Di tengah ‘ketegangan’ itu suasanya tetap terasa cair dan hangat. Kami terus melanjutkan obrolan sampai dekat waktu magrib. Waktu cepat berlalu sampai akhirnya kami harus berpisah.

Sejak awal kedatangan mereka ke rumah saya sudah memprediksi mereka akan asyik ribut sendiri. Apa yang saya tangkap dari rivalitas mereka sesungguhnya sangat sepele. Masing-masing pihak ingin didengarkan oleh pihak yang lain. Meski terlihat sepele ternyata yang namanya proses hearing itu sangat menakjubkan. Kita tidak pernah tahu apakah seseorang itu sedang punya masalah atau tidak. Setidaknya ketika kita mendengar apa yang dia ungkapkan dia merasa dihargai.

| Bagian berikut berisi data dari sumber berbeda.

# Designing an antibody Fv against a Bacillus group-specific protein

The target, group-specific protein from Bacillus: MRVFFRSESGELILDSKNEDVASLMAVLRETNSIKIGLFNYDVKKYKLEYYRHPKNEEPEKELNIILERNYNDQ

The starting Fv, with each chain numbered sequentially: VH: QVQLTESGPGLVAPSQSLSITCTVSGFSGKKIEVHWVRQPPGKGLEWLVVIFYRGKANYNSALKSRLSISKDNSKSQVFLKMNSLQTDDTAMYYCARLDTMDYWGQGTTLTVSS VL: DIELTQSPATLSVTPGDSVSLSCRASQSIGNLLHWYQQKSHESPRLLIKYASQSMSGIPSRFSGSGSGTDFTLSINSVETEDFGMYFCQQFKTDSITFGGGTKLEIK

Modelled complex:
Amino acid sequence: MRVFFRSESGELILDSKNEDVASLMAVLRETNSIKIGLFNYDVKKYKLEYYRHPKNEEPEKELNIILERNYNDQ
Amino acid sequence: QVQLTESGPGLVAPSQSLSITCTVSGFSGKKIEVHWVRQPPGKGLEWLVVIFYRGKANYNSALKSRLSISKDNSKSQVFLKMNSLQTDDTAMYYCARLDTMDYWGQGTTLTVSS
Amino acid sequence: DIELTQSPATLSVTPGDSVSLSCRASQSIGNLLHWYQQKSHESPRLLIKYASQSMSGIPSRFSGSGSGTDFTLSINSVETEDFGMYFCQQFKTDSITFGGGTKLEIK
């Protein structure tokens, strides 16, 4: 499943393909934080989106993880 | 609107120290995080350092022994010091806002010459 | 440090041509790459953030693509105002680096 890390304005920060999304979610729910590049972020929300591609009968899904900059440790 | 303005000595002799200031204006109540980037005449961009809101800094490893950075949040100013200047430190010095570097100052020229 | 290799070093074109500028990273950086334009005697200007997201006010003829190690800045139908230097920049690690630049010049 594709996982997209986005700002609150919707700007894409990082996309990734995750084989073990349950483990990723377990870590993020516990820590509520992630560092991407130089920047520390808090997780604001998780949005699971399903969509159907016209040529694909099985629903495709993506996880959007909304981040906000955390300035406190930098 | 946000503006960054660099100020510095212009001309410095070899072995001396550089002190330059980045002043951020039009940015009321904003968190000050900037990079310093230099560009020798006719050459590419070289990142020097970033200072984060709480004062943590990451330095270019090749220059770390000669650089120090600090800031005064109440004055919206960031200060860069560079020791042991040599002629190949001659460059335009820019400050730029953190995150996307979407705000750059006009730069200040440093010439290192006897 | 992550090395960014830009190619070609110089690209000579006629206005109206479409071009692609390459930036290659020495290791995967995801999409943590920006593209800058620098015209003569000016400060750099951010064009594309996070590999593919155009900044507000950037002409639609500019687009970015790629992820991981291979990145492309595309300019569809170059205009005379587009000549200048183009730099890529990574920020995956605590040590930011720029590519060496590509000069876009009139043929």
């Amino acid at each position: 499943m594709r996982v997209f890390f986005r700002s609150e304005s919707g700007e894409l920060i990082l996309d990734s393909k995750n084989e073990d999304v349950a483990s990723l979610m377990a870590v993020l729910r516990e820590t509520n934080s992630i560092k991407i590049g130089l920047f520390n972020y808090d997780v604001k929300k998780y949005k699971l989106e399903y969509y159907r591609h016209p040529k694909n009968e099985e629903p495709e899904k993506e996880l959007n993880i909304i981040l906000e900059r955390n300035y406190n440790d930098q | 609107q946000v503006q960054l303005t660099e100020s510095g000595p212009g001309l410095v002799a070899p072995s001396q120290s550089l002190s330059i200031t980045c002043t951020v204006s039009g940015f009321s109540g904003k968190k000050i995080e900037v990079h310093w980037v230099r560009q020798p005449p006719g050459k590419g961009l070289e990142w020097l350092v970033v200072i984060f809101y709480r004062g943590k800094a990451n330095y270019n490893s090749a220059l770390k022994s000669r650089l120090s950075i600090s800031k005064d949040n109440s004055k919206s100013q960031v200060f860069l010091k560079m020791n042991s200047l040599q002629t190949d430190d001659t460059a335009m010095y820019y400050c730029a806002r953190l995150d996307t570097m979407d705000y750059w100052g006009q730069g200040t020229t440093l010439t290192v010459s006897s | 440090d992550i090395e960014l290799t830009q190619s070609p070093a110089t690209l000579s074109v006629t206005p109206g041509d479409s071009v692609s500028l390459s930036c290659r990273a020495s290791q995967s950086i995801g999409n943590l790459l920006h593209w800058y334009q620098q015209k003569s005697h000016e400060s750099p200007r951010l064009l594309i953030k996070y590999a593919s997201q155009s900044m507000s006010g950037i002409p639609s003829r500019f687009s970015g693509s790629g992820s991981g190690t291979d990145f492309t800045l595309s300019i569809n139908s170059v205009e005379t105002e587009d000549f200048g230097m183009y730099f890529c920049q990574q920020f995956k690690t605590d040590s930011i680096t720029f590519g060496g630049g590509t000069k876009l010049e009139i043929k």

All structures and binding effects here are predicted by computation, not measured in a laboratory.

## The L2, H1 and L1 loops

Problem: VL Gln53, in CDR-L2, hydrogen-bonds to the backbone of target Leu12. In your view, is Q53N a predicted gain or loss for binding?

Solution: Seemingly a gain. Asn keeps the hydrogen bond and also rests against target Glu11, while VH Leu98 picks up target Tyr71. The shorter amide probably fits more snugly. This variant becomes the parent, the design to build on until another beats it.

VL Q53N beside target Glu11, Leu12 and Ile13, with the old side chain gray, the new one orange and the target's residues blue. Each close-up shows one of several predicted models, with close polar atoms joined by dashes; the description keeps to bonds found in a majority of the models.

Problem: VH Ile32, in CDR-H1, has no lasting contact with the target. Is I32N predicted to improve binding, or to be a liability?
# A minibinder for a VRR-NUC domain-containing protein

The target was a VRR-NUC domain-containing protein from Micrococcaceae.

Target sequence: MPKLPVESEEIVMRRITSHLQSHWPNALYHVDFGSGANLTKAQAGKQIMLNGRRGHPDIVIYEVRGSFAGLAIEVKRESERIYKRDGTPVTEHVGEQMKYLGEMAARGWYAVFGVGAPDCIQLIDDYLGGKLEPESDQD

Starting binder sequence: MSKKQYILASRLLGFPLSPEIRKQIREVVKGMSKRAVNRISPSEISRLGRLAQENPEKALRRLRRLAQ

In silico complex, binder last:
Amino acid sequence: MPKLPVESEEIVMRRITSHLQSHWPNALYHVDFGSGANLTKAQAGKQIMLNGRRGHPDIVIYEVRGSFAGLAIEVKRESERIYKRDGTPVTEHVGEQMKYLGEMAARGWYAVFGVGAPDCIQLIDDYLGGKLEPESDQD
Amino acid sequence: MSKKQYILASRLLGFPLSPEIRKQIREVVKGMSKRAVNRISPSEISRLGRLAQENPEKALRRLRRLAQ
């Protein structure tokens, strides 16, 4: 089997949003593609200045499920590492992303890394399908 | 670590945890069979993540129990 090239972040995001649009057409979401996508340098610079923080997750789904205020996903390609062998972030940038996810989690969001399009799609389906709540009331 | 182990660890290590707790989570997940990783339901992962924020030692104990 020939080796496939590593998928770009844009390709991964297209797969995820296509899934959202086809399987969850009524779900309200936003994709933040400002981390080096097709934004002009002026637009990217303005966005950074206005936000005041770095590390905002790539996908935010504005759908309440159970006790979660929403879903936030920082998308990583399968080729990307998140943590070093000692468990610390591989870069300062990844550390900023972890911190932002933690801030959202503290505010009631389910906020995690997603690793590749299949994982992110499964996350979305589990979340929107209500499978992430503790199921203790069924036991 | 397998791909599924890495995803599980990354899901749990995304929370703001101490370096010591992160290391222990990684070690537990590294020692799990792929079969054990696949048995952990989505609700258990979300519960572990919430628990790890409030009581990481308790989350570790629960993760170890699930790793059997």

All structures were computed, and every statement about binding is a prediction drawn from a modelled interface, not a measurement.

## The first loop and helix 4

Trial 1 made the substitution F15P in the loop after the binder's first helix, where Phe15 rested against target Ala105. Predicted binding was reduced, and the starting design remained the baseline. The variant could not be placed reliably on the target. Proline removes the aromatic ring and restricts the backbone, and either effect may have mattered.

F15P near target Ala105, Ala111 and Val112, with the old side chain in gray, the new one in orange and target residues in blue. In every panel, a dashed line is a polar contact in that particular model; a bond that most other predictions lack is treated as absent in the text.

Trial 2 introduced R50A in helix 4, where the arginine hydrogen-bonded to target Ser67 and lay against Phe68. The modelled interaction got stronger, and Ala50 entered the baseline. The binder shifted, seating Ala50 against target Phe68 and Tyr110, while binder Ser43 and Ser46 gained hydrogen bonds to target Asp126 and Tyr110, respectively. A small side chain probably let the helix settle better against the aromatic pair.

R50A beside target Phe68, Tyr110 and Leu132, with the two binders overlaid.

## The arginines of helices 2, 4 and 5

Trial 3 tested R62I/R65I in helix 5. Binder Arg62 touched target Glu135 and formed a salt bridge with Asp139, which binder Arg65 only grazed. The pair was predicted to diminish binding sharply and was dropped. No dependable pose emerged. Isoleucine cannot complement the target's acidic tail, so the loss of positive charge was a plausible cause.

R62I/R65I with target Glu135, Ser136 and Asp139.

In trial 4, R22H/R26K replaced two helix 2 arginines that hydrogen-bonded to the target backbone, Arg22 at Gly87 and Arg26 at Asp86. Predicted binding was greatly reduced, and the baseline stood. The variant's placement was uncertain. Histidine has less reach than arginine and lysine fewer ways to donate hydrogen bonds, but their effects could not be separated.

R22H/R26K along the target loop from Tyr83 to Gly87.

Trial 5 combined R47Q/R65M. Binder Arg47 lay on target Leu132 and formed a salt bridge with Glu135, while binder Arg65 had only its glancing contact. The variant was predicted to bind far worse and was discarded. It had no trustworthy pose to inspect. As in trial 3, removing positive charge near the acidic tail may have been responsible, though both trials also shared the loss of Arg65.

Banyak orang yang melatih kemampuan berbicaranya, namun tak banyak orang yang melatih dan meningkatkan kemampuan mendengarnya. Orang bijak bilang kemampuan menjadi pendengar yang baik adalah lebih baik dari pada kemampuan berbicara dengan baik. Dengan kita mendengarkan orang lain maka akan membuat kita mendapatkan kepercayaan dari mereka. Ketika kita mampu menjadi pedengar yang baik untuk seseorang maka dia akan menuruti apa yang kita katakan ketika dia meminta saran.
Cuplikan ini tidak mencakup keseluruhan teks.